What you have to do: Which lines run from the one containing "Prediction: They strongly" to the end of the entries below? Reproduce them exactly, both ends included.

Provided data:
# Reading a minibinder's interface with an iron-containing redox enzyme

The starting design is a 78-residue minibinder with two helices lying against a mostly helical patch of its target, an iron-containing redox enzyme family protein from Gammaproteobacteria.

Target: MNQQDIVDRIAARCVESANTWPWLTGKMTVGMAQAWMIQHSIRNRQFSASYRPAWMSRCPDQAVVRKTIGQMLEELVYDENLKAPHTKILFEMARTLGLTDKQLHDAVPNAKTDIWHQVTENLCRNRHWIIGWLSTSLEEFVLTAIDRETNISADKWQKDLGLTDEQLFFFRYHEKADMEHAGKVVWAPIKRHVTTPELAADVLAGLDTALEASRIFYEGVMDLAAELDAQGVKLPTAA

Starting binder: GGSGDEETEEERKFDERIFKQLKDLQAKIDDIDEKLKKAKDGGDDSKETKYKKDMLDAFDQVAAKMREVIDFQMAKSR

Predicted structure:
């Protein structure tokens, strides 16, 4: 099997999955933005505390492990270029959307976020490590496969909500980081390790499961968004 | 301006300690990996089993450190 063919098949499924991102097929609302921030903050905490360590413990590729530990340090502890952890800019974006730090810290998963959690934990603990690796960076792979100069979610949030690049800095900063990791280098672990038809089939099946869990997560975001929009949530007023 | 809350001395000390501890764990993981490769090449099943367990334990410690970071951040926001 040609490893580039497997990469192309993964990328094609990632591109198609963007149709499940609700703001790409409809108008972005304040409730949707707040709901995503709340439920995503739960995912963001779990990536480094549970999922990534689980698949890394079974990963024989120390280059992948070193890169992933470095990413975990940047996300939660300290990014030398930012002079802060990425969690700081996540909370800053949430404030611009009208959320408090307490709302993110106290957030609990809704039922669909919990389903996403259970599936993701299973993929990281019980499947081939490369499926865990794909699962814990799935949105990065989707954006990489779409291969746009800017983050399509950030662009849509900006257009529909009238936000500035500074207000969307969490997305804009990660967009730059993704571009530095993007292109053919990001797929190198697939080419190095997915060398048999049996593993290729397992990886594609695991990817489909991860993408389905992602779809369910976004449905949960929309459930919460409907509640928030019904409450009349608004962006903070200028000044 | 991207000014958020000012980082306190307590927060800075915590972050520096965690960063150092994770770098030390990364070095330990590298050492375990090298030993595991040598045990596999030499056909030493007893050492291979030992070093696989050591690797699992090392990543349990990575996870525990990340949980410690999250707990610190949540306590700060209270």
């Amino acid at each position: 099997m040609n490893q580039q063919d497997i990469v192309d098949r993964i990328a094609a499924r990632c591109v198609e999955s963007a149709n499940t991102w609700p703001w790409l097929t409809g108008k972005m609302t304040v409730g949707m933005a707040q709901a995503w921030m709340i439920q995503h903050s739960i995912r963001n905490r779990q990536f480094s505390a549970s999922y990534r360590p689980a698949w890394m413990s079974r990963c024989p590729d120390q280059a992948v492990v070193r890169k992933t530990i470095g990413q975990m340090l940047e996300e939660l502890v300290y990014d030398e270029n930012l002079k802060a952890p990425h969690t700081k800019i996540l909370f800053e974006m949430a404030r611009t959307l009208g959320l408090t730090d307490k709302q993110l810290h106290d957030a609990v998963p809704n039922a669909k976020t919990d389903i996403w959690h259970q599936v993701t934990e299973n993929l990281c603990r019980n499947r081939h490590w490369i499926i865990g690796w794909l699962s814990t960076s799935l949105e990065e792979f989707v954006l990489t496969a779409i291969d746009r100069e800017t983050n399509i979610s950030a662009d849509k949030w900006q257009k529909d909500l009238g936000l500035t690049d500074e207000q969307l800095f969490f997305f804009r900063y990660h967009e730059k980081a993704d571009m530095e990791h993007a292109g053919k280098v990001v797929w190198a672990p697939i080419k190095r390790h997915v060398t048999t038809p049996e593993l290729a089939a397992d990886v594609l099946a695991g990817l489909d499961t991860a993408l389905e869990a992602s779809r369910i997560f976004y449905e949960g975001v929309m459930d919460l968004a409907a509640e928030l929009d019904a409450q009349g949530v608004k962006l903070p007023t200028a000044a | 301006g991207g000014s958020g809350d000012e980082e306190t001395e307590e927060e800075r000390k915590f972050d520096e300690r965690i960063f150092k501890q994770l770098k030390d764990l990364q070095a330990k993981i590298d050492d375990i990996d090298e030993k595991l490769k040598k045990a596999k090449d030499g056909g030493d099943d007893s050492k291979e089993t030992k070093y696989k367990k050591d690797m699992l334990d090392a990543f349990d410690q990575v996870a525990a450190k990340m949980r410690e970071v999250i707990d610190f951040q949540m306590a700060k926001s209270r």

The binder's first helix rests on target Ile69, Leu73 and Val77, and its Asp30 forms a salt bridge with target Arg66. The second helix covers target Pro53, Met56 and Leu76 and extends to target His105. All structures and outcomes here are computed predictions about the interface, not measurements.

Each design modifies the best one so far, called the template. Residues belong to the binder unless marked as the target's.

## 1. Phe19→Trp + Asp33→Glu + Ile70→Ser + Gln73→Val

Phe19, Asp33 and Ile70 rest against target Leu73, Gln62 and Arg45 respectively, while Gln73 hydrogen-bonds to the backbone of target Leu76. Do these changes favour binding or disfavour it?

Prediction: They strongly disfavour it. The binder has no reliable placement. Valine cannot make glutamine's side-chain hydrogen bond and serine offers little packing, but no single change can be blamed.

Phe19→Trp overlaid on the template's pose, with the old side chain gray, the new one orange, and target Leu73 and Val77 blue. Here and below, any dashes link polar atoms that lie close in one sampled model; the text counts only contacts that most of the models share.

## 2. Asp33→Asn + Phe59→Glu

Result for this exercise:
Prediction: They strongly disfavour it. The binder has no reliable placement. Valine cannot make glutamine's side-chain hydrogen bond and serine offers little packing, but no single change can be blamed.

Phe19→Trp overlaid on the template's pose, with the old side chain gray, the new one orange, and target Leu73 and Val77 blue. Here and below, any dashes link polar atoms that lie close in one sampled model; the text counts only contacts that most of the models share.

## 2. Asp33→Asn + Phe59→Glu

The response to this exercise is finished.